By David Shepardson
(Reuters) – United Auto Workers President Shawn Fain said Monday the union is prepared to negotiate around the clock with the Detroit Three automakers with just four days before a potential strike of 146,000 U.S. autoworkers.
“We are ready to negotiate in Detroit 24/7, just as we have been for the past seven weeks since we gave them our Members Demands,” Fain said in a statement. “Despite receiving no response for over a month, when the CEOs are ready to make a serious offer we’ll be there, day or night.”
Chrysler-parent Stellantis said earlier Monday it planned to make a new counteroffer to the UAW after the union made its own revised offer on Sunday. The current four-year labor deal expires on Sept. 14 at 11:59 p.m. ET.
The UAW on Friday had rejected revised offers from Stellantis, General Motors and Ford Motor. GM made a new offer to the UAW over the weekend, but the details were not immediately available. GM declined to comment.
UAW bargainers met with GM and Ford on Sunday and made progress, officials told Reuters.
“We are on a good path and remain committed to reaching a tentative agreement without a work stoppage that would negatively impact our employees and our customers,” Stellantis told employees in a an email Monday, adding that Stellantis and UAW subcommittees reached tentative agreements in a number of areas, including health and safety.
Stellantis said Friday it had offered U.S. hourly workers a 14.5% wage hike over four years, much less than the 46% wage hike the union initially sought.

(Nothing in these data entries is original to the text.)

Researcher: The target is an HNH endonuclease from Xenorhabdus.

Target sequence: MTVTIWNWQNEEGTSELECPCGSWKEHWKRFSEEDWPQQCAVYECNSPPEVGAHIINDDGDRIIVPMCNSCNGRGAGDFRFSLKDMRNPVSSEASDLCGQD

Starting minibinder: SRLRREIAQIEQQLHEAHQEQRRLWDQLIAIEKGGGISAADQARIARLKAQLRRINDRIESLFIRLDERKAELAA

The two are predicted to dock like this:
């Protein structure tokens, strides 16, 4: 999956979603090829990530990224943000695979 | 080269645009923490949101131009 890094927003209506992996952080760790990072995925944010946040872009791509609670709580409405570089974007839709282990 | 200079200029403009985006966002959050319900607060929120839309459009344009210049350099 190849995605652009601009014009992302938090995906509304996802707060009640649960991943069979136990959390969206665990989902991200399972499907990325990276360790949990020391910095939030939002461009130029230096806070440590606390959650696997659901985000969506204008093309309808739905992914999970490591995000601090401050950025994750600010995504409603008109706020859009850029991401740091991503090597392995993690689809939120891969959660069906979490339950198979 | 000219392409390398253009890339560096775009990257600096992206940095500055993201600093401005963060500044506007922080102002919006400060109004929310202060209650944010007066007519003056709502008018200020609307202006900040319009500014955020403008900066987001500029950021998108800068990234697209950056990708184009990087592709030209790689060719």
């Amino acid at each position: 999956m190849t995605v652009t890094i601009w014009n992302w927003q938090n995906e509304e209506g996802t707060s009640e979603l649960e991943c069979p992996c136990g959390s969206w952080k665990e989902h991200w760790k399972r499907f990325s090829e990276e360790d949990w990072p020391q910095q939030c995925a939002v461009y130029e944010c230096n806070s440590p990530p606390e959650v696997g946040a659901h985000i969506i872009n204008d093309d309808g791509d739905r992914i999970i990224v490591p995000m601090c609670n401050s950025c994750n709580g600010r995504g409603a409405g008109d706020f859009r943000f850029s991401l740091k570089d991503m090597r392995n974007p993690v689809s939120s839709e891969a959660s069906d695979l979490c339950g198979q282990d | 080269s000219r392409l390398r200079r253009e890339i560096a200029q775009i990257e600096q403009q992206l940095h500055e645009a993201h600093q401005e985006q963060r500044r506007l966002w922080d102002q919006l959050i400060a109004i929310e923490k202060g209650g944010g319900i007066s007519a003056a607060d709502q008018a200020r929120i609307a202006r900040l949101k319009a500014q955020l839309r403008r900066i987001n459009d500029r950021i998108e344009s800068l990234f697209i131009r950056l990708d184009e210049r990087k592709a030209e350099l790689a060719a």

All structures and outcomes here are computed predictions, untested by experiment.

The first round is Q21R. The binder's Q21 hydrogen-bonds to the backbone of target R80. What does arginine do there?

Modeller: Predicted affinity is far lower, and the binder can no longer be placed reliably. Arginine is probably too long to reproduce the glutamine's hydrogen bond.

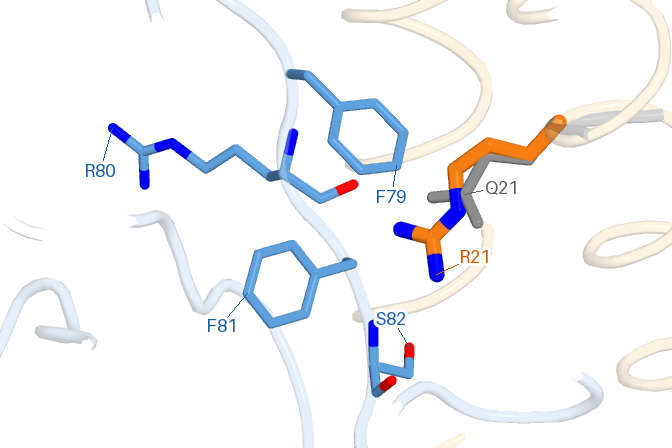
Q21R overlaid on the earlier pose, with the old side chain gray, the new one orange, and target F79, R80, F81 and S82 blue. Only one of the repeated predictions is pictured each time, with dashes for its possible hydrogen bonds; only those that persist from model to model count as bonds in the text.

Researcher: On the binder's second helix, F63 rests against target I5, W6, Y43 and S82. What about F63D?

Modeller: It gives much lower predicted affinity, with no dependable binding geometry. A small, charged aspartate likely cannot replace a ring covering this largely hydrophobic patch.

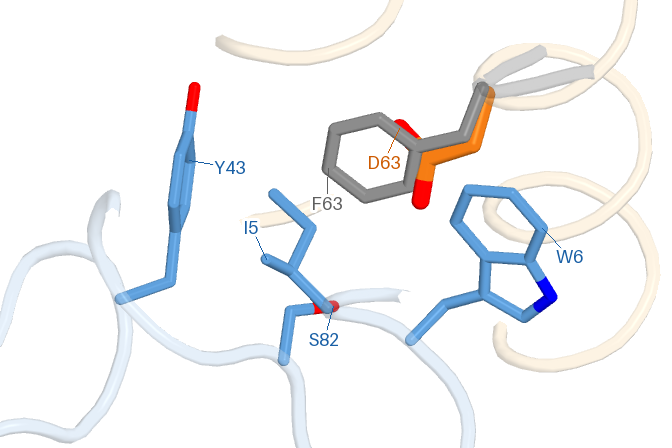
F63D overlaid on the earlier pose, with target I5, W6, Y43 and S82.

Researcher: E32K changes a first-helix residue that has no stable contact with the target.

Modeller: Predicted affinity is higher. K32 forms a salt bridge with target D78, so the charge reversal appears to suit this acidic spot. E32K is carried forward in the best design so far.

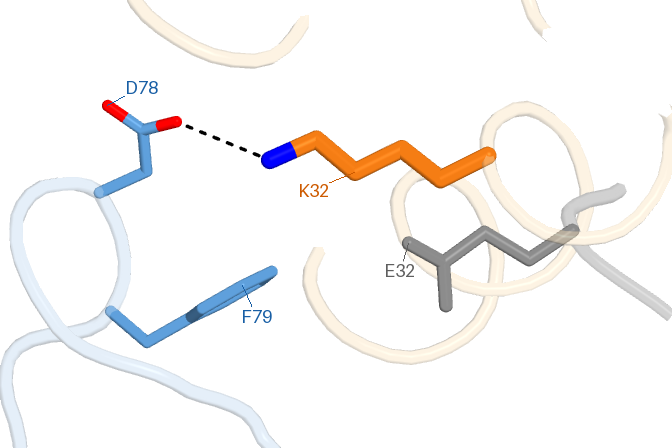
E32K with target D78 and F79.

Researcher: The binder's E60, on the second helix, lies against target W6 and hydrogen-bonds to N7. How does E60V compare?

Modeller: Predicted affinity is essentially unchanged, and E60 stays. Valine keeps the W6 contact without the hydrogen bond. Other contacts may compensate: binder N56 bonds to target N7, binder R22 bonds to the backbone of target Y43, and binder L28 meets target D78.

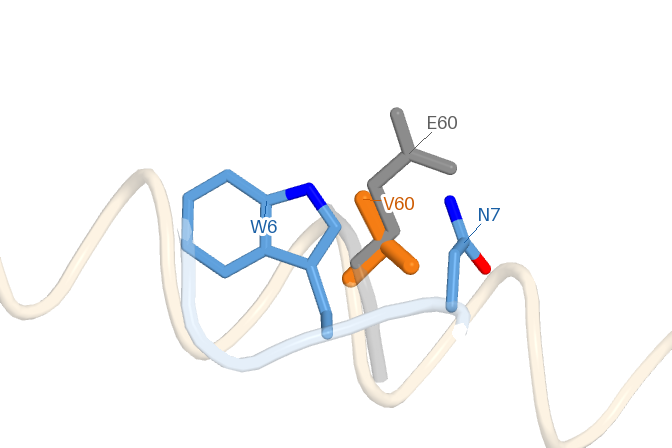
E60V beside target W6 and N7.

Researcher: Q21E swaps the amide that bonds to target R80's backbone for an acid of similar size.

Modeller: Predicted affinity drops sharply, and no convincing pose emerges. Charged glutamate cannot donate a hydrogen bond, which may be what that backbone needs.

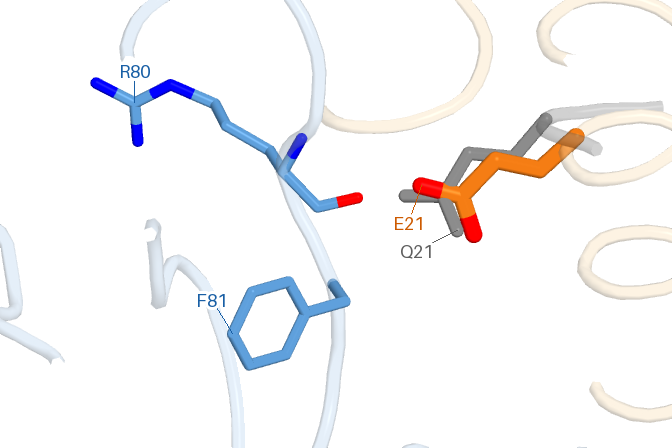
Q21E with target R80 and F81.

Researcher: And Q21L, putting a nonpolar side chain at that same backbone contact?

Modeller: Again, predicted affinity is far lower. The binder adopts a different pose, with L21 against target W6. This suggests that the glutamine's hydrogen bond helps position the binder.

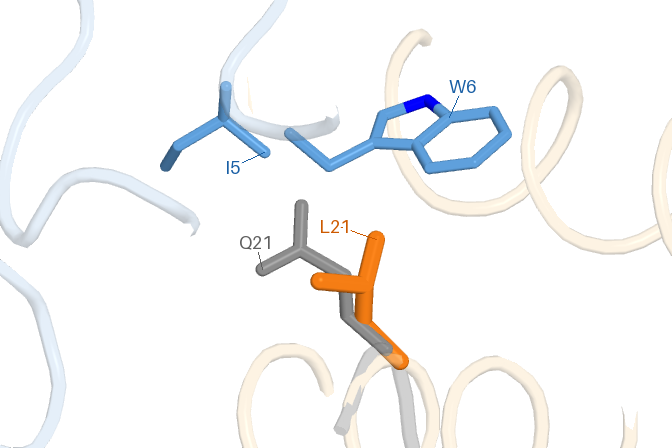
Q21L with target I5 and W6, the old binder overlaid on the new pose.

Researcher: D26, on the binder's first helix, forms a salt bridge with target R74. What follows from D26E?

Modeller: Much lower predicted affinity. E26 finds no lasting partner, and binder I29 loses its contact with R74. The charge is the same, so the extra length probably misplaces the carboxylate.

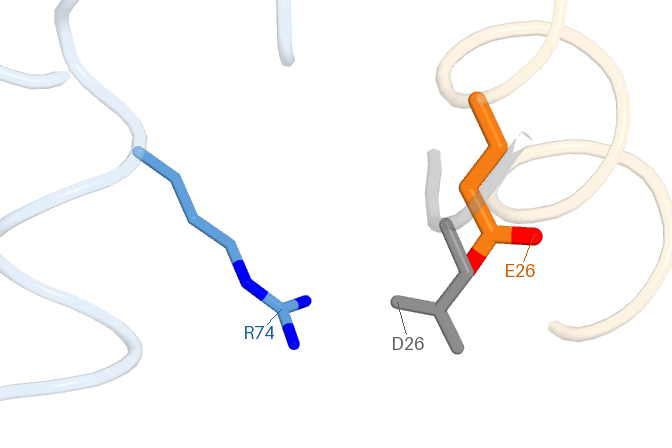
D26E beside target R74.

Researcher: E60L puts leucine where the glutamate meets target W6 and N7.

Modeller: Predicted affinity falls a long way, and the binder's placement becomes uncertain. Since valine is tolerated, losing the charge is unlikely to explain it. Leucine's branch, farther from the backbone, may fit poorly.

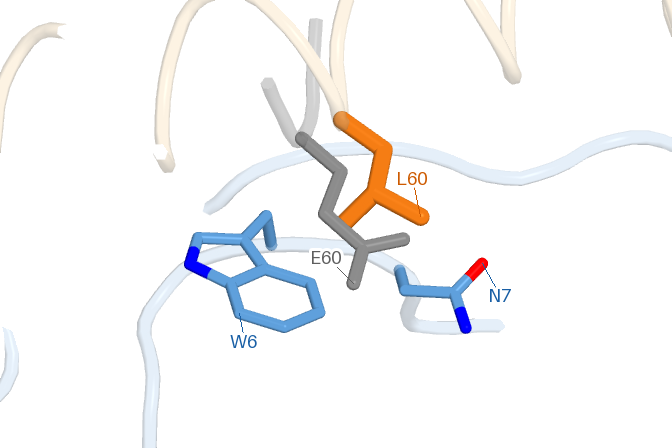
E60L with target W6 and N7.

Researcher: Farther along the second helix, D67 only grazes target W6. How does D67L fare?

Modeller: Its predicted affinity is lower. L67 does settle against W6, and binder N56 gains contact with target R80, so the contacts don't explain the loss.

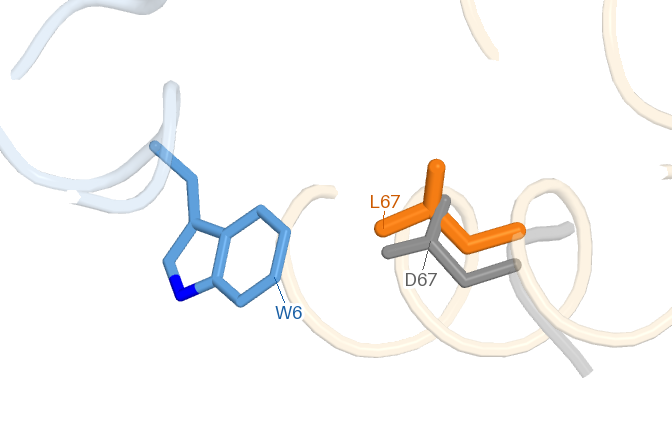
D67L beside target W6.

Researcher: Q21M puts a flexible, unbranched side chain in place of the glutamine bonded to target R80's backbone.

GM said Thursday it offered workers a 10% wage hike and two additional 3% annual lump-sum payments over four years. Stellantis last week did not offer additional lump-sum payments.
Ford last week hiked its offer to a 10% wage hike and lump sum payments after offering a 9% wage increase through 2027 and 6% lump sum payments.
The Detroit Three have offered to minimum pay for temporary workers to $20 an hour and reduce the time necessary to reach top wages for permanent autoworkers from eight years to six years.
The union’s demands include a 20% immediate wage increase followed by four 5% annual wage hikes, defined-benefit pensions for all workers, 32-hour work weeks and additional cost-of-living hikes.
Stellantis previously offered $10,500 in inflation protection payments over the four years, while GM is offering $11,000 and Ford $12,000.